:: Task instructions ::
Skip the pictures. Output only the lines below starting at the line with "## Candidate 2: Val42→Ala" and ending at the line with "Structure prediction before", both ends included, exactly as they are.

:: Record extracts ::
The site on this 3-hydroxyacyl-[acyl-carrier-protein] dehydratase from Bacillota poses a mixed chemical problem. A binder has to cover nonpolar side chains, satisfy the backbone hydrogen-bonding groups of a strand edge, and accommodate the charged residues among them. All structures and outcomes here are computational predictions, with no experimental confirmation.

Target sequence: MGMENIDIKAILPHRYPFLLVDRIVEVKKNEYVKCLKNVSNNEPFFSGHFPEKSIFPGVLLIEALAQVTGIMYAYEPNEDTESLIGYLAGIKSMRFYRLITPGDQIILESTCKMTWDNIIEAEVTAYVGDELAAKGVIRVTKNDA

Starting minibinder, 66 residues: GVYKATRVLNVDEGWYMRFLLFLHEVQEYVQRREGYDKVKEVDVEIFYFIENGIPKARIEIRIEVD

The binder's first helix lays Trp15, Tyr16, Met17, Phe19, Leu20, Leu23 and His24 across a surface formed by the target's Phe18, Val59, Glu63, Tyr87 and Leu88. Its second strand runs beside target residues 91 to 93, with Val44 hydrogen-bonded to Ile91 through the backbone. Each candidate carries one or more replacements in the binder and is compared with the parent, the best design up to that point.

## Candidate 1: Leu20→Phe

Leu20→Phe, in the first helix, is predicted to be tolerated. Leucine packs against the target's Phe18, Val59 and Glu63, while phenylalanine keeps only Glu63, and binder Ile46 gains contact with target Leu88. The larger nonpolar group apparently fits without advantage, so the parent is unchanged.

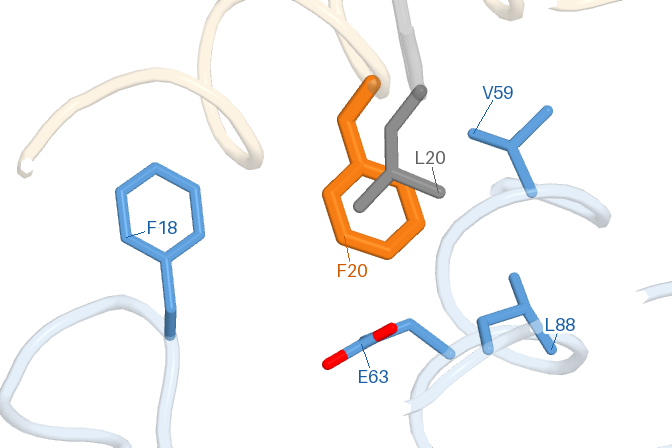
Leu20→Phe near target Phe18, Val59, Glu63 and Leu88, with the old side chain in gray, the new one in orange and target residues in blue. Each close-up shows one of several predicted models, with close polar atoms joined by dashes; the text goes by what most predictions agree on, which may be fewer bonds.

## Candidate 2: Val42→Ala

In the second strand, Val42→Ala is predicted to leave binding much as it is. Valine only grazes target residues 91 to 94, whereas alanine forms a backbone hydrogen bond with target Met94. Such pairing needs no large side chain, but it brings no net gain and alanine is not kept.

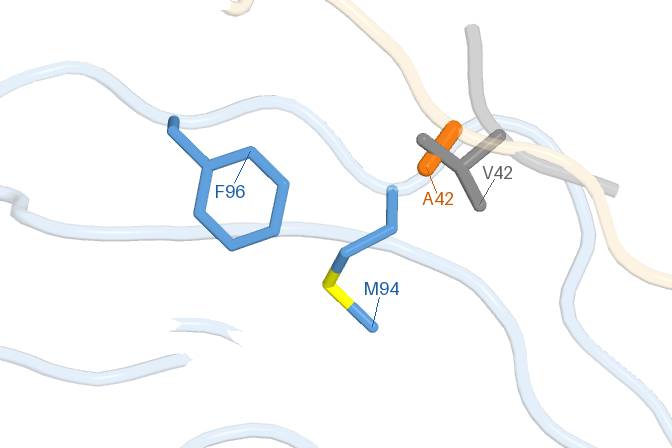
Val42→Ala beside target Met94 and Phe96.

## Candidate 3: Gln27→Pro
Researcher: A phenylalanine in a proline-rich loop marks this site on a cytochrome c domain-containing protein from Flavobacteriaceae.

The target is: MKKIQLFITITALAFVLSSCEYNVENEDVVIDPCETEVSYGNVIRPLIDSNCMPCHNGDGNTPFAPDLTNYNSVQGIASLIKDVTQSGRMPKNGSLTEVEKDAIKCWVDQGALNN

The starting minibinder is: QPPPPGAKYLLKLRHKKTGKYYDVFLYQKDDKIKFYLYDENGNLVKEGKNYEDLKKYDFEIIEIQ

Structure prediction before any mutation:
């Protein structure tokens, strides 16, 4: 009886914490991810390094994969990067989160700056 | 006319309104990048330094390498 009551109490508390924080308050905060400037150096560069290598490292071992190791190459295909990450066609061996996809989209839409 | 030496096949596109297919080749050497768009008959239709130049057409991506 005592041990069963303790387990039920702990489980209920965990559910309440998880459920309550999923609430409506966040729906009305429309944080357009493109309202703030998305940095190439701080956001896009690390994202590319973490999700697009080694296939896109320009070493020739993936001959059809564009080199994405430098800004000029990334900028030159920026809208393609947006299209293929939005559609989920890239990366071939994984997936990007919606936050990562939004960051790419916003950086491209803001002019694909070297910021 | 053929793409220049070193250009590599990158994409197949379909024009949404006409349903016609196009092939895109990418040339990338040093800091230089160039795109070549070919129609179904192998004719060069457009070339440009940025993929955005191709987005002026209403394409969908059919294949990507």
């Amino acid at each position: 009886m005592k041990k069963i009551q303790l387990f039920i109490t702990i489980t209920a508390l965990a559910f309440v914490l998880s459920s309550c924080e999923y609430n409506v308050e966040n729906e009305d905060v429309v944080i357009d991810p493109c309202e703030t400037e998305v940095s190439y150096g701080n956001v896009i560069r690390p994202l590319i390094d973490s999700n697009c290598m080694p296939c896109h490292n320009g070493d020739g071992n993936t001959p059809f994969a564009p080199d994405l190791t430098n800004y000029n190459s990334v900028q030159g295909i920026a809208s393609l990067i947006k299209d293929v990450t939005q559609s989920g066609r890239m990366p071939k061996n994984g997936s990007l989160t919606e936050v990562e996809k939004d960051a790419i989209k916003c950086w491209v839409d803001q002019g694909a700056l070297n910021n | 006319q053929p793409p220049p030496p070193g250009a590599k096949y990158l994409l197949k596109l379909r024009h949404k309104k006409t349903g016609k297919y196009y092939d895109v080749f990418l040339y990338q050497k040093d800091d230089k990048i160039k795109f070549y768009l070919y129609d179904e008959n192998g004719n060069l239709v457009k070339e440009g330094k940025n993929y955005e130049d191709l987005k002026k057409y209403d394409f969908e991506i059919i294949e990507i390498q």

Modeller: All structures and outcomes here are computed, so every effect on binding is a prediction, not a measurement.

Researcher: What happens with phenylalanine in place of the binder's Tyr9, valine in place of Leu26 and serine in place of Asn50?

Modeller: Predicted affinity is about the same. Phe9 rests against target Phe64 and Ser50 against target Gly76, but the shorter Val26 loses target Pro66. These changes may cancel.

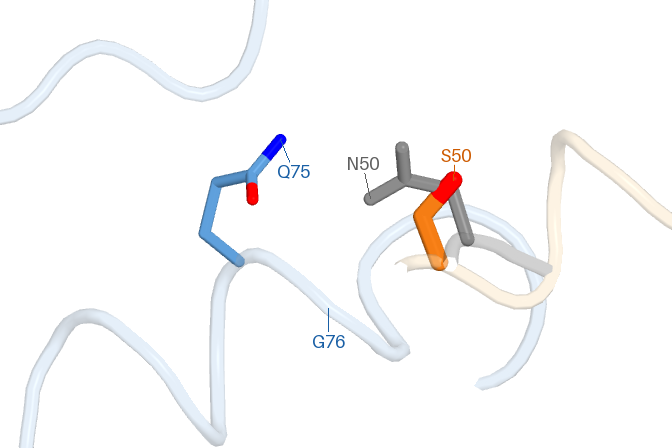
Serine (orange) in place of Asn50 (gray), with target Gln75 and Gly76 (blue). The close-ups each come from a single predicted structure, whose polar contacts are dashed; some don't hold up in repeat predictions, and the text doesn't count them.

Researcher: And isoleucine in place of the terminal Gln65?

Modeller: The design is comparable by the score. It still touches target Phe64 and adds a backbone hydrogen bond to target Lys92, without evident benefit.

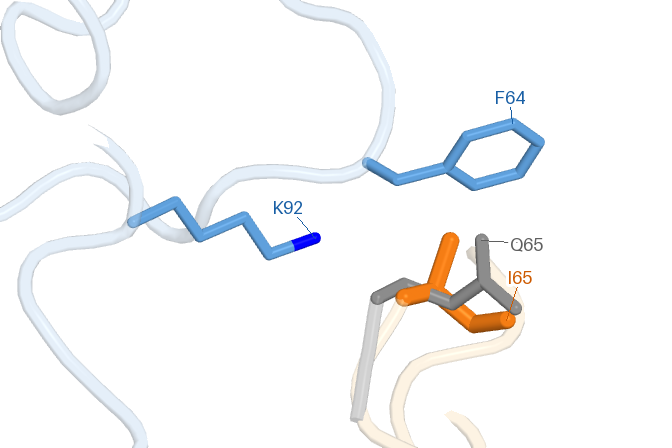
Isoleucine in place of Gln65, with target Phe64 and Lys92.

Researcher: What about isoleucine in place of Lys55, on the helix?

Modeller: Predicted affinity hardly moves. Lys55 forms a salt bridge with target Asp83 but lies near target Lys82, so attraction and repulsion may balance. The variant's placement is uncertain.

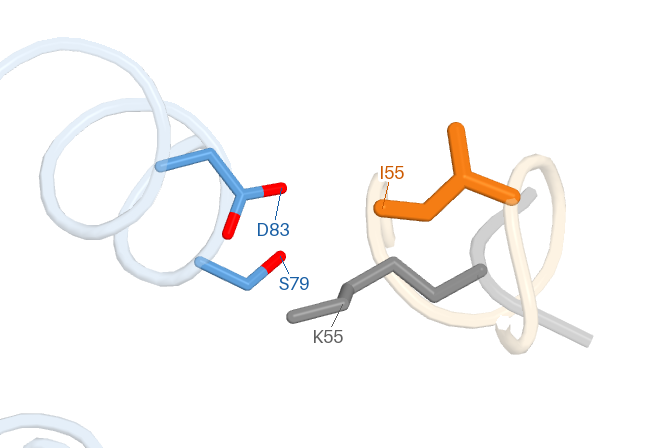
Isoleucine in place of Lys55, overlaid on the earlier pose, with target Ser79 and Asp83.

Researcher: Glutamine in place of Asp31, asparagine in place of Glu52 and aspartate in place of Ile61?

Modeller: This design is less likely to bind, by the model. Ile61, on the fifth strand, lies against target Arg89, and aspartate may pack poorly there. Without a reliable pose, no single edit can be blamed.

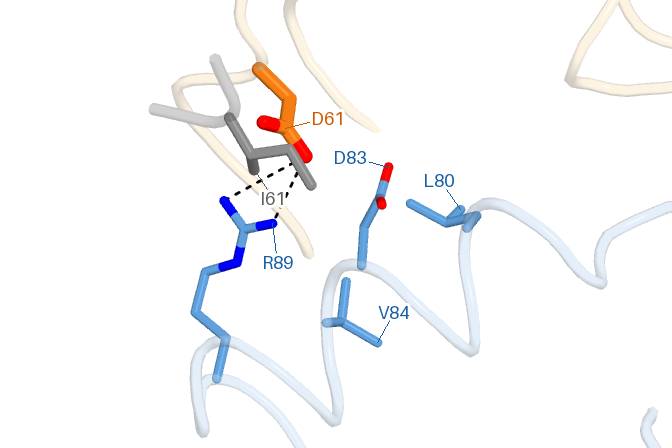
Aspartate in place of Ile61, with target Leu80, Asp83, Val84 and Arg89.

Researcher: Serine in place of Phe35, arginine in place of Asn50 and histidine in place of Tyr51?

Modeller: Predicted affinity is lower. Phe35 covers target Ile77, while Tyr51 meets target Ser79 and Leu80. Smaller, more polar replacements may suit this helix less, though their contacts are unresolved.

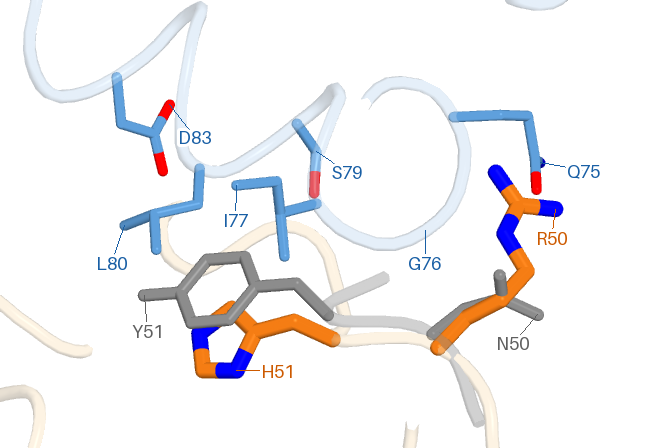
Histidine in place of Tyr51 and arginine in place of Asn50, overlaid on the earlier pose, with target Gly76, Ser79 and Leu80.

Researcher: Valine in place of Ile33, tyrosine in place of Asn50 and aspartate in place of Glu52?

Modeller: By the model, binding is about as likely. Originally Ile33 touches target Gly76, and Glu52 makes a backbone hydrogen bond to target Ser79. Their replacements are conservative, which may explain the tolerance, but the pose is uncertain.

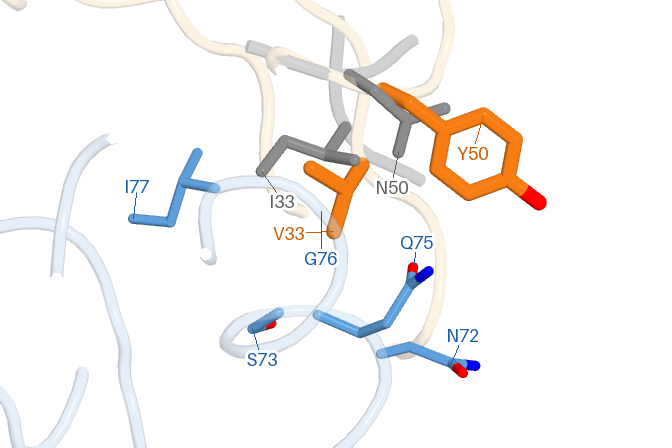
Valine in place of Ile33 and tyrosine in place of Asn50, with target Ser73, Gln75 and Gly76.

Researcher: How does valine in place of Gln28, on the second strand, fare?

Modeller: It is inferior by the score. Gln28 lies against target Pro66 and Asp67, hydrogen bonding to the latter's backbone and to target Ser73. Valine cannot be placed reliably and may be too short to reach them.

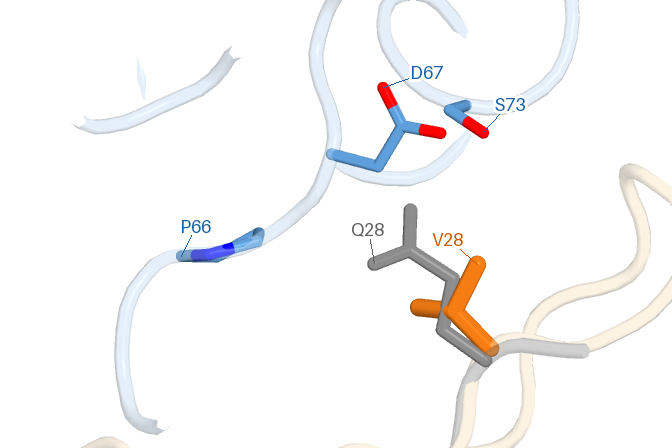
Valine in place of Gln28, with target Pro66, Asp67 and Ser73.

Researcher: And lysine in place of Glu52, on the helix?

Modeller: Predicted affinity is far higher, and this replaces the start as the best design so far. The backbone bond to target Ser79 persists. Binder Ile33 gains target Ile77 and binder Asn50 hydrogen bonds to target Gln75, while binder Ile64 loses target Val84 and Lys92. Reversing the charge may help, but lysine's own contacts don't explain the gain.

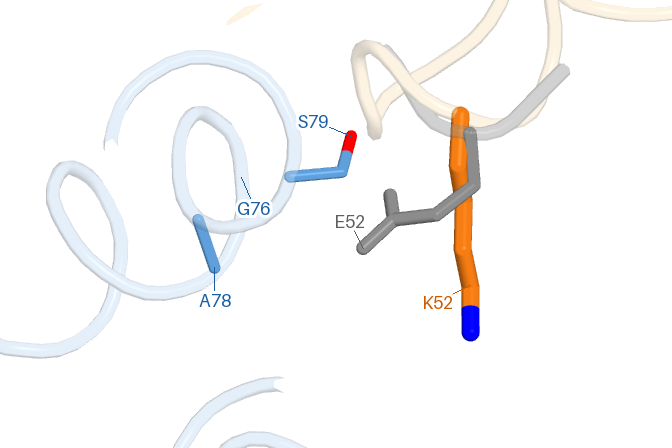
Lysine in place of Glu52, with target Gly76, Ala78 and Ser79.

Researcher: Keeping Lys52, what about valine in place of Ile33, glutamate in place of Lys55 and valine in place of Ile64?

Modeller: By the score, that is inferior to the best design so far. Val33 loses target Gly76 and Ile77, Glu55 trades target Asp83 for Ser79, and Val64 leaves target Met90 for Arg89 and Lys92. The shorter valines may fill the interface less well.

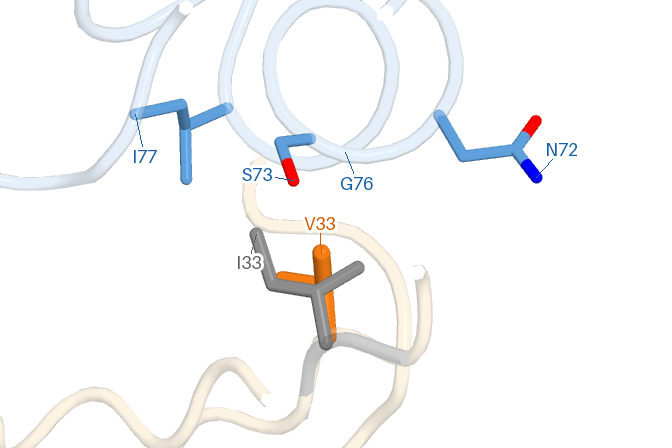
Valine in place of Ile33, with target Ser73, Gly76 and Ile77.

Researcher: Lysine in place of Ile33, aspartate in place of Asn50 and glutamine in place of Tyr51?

:: Response for this exercise ::
## Candidate 2: Val42→Ala

In the second strand, Val42→Ala is predicted to leave binding much as it is. Valine only grazes target residues 91 to 94, whereas alanine forms a backbone hydrogen bond with target Met94. Such pairing needs no large side chain, but it brings no net gain and alanine is not kept.

Val42→Ala beside target Met94 and Phe96.

## Candidate 3: Gln27→Pro
Researcher: A phenylalanine in a proline-rich loop marks this site on a cytochrome c domain-containing protein from Flavobacteriaceae.

The target is: MKKIQLFITITALAFVLSSCEYNVENEDVVIDPCETEVSYGNVIRPLIDSNCMPCHNGDGNTPFAPDLTNYNSVQGIASLIKDVTQSGRMPKNGSLTEVEKDAIKCWVDQGALNN

The starting minibinder is: QPPPPGAKYLLKLRHKKTGKYYDVFLYQKDDKIKFYLYDENGNLVKEGKNYEDLKKYDFEIIEIQ

Structure prediction before any mutation:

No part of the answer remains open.